The desire for large-size, high-speed and low-power on-chip memory necessitate early and accurate estimates of memory performance. Lacking an accurate memory performance estimator, a memory analytical model named PRACTICS (PRedictor of Access and Cycle TIme for Cache Stack) has been developed for on-chip SRAM/DRAM cache design. PRACTICS' models are verified by Cadence simulations. In the delay model, the access time is estimated by decomposing each component into several equivalent lumped RC circuits and using an appropriate order pi model to approximate the distributed wire delays of each stage. The dynamic power model calculates the charging power dissipation of the load capacitances estimated from the same equivalent lumped RC circuits. An integrated version of PRACTICS considers the tradeoff between the access time and dynamic power consumption for SRAM. Based on the specified technology-dependent parameters, the program optimizes the memory array configuration parameters to minimize an evaluation function which contains delay and power considerations by running an exhaustive search algorithm. The delay models have been validated with industrial memory designs, achieving accuracy to within 10% of the measured results. The dynamic power model has been validated with an IBM SRAM design, to within 13% of the measured power consumption.; The PRACTICS model sensitivity is discussed in terms of the variations of peripheral logic circuit designs, active devices and interconnect parameters.

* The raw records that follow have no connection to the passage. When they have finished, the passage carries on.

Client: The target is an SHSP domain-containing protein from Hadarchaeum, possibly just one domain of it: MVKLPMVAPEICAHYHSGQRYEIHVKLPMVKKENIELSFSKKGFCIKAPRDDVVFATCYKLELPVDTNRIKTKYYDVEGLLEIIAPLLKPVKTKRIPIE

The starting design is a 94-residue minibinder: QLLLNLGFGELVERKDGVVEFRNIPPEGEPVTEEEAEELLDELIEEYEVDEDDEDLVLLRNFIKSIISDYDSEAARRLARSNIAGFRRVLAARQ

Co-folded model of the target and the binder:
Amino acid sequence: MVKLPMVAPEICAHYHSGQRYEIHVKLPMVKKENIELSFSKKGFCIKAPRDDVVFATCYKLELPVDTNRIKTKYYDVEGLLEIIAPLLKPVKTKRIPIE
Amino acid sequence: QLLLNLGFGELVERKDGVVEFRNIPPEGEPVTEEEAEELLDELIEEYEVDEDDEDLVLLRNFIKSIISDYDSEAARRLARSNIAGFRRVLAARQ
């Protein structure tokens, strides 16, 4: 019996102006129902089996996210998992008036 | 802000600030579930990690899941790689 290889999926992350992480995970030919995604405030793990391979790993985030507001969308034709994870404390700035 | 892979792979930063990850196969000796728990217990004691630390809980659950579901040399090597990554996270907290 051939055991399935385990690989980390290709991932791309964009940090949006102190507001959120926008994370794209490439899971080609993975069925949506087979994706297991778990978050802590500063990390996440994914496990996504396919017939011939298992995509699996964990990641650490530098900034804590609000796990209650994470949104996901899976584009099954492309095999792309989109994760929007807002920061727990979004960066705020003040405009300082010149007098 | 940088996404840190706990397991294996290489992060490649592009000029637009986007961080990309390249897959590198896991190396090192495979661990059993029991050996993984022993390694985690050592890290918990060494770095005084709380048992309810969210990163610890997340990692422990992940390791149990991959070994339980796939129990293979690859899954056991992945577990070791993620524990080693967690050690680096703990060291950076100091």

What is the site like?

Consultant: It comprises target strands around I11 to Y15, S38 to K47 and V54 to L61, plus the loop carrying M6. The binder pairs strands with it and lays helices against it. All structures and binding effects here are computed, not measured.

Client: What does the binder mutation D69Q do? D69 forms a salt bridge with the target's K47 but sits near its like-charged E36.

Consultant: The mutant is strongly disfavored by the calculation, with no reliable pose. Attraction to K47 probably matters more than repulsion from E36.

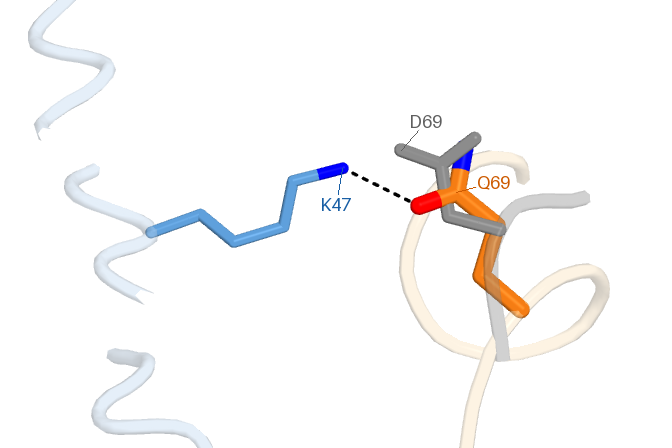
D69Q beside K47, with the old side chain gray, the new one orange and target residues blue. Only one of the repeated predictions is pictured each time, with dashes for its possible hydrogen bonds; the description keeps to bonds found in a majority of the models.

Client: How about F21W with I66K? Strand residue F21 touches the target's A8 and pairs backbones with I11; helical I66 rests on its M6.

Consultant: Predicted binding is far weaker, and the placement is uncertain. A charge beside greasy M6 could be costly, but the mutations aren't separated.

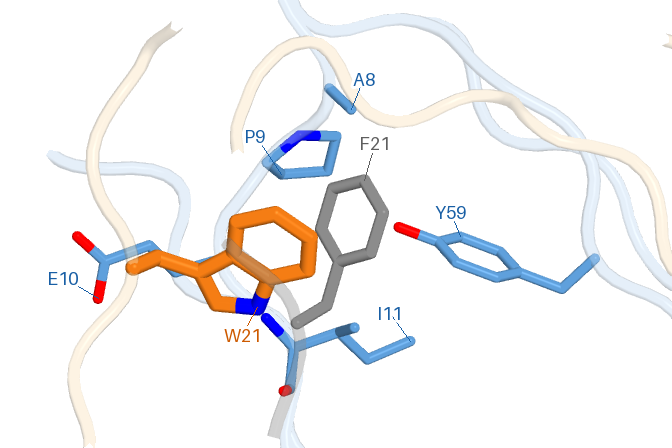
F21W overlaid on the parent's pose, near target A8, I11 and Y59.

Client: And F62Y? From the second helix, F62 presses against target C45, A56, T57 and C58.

In addition, PRACTICS is used to estimate the cache access speed and power consumption at different technology nodes. With a more complicated scaling approach than the linear scaling approach used in previous models, PRACTICS considers the scaling of active devices, wiring strategy and circuit parameters individually to obtain a more accurate predictive capability. Moreover, PRACTICS is extended to predict the performance advantages of wafer-level 3D integration. The performance comparisons between wafer-level 3D and conventional 2D designs shows wafer-level 3D integration has advantages of high speed, low power and high density. These results have important implications for the partitioning and packaging of memory-intensive systems, with large-size and high-speed on-chip memory being an effective driver for wafer-level 3D IC technology.